- _Requirement_
Reproduce, exactly and in full, only the lines below from the one containing "Phe62Ser is shown" through the one containing "With Ile74Asn, predicted".

┄┄┄┄┄┄┄┄┄┄┄┄┄┄┄┄┄┄┄┄

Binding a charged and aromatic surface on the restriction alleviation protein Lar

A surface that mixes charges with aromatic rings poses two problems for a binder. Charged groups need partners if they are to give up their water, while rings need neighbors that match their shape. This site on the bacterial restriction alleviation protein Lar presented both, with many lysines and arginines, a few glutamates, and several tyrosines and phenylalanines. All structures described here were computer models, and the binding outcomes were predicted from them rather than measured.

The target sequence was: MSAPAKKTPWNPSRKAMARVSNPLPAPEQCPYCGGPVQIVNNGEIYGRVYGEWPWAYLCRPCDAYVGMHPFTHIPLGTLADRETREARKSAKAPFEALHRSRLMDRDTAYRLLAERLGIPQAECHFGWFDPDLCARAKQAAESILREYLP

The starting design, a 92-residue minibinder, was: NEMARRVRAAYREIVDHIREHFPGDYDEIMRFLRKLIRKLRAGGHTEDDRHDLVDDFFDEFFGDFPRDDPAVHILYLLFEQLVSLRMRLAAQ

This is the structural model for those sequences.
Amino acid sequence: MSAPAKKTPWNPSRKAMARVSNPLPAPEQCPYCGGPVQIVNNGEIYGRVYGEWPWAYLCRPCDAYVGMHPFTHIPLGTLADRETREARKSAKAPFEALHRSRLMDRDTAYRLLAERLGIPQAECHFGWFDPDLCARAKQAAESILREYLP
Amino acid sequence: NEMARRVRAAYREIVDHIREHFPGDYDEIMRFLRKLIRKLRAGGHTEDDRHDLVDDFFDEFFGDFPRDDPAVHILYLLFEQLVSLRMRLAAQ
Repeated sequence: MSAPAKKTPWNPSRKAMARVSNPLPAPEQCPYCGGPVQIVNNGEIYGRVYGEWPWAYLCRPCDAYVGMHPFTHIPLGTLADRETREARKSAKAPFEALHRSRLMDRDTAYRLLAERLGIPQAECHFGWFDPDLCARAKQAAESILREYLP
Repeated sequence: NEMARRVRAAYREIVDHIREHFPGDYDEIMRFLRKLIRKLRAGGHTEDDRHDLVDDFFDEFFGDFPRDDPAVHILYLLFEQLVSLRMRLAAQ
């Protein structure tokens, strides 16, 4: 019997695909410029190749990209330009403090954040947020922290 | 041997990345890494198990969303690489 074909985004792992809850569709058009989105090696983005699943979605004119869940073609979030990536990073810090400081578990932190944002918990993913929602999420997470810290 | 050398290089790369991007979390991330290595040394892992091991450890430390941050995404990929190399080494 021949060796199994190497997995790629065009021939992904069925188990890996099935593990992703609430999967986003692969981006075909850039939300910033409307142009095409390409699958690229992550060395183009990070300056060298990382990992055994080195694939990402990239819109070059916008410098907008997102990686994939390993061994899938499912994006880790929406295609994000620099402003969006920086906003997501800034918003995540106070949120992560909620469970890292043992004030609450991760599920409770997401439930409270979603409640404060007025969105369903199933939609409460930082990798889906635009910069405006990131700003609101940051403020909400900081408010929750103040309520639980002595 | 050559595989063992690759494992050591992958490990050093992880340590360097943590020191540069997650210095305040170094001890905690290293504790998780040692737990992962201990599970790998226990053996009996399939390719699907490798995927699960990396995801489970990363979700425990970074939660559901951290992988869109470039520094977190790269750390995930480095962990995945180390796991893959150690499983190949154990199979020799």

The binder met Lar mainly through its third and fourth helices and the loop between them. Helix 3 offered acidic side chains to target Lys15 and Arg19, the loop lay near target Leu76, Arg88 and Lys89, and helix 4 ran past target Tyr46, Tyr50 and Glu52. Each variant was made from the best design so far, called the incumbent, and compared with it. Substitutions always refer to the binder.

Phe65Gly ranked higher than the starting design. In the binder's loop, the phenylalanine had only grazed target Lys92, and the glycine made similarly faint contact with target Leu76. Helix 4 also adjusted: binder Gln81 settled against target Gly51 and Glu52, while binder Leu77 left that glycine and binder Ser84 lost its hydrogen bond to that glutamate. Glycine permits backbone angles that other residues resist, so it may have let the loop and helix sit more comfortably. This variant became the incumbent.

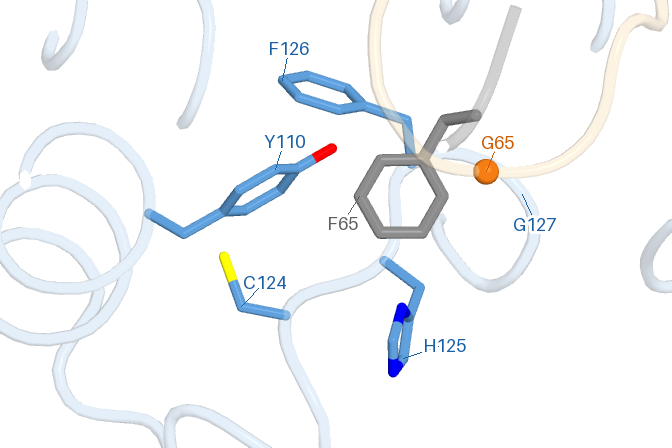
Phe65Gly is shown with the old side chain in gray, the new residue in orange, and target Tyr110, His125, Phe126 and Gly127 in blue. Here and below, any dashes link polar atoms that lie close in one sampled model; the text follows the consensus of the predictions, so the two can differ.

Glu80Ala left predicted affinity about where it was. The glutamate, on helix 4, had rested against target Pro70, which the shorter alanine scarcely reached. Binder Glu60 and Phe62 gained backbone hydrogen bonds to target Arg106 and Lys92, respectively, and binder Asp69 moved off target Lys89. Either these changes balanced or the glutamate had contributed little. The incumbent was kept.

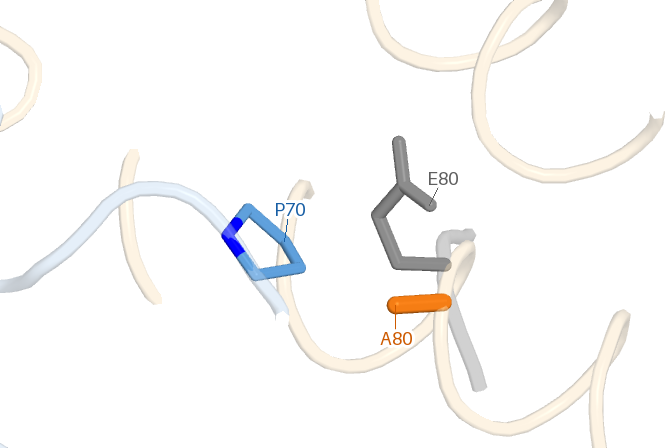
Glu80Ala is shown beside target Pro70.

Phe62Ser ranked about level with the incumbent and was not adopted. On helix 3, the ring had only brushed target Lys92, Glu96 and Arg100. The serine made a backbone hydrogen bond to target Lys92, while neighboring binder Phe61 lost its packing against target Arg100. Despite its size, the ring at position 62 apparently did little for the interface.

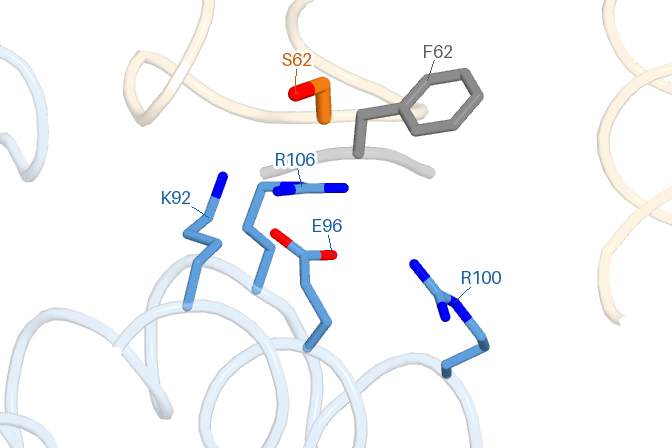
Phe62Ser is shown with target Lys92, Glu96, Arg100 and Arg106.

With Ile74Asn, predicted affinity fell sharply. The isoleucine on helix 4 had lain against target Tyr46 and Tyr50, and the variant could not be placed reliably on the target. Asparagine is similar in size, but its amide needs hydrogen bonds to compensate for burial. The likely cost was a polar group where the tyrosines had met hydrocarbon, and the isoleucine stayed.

┄┄┄┄┄┄┄┄┄┄┄┄┄┄┄┄┄┄┄┄

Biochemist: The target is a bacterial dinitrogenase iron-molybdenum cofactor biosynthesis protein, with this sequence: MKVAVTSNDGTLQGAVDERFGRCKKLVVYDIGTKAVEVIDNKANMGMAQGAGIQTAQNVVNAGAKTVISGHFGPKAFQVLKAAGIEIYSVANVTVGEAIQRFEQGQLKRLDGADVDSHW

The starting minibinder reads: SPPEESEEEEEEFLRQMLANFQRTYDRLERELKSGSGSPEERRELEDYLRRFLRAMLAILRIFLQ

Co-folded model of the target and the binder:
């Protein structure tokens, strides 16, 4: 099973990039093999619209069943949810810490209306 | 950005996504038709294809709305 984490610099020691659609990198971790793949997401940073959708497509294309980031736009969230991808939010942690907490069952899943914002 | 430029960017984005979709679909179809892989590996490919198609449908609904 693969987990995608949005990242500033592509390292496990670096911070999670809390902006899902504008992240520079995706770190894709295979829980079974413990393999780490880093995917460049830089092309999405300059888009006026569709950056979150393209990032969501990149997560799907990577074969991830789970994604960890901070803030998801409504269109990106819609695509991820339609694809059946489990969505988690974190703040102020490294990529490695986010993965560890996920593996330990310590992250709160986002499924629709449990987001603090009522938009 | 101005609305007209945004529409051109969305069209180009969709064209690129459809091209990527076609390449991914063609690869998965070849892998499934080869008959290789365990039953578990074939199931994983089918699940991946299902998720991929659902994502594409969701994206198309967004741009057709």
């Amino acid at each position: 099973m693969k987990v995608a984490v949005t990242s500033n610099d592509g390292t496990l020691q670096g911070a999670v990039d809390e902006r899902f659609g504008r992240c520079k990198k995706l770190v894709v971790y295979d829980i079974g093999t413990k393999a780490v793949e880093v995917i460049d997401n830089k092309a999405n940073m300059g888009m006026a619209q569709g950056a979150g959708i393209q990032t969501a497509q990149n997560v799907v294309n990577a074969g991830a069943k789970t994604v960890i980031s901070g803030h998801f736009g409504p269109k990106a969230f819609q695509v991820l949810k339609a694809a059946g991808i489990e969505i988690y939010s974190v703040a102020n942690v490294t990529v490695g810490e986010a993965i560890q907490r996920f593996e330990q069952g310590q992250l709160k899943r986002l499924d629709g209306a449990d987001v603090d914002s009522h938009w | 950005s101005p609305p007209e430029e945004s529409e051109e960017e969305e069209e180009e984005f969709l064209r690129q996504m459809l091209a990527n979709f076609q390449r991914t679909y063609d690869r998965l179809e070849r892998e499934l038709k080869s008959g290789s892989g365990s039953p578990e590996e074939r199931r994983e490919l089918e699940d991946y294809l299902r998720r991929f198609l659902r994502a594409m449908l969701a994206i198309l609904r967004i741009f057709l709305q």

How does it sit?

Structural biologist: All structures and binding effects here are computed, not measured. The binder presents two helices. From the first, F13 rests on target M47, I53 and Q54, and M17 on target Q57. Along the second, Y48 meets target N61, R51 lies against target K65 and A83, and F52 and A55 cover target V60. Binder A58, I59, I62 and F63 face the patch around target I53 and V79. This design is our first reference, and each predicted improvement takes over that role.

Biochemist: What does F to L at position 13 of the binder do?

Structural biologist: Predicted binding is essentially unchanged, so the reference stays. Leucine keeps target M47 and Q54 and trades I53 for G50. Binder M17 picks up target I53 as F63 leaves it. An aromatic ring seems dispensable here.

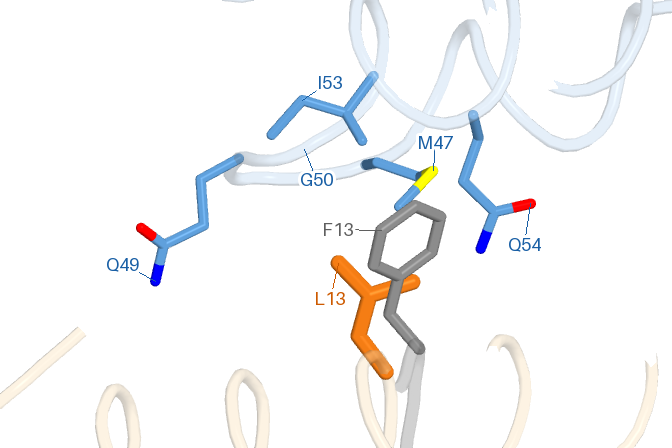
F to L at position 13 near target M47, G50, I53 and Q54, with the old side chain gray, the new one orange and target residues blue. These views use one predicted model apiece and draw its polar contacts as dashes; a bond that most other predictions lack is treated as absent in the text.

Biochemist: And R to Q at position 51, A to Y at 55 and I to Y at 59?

┄┄┄┄┄┄┄┄┄┄┄┄┄┄┄┄┄┄┄┄

- _Solution_
Phe62Ser is shown with target Lys92, Glu96, Arg100 and Arg106.

With Ile74Asn, predicted affinity fell sharply. The isoleucine on helix 4 had lain against target Tyr46 and Tyr50, and the variant could not be placed reliably on the target. Asparagine is similar in size, but its amide needs hydrogen bonds to compensate for burial. The likely cost was a polar group where the tyrosines had met hydrocarbon, and the isoleucine stayed.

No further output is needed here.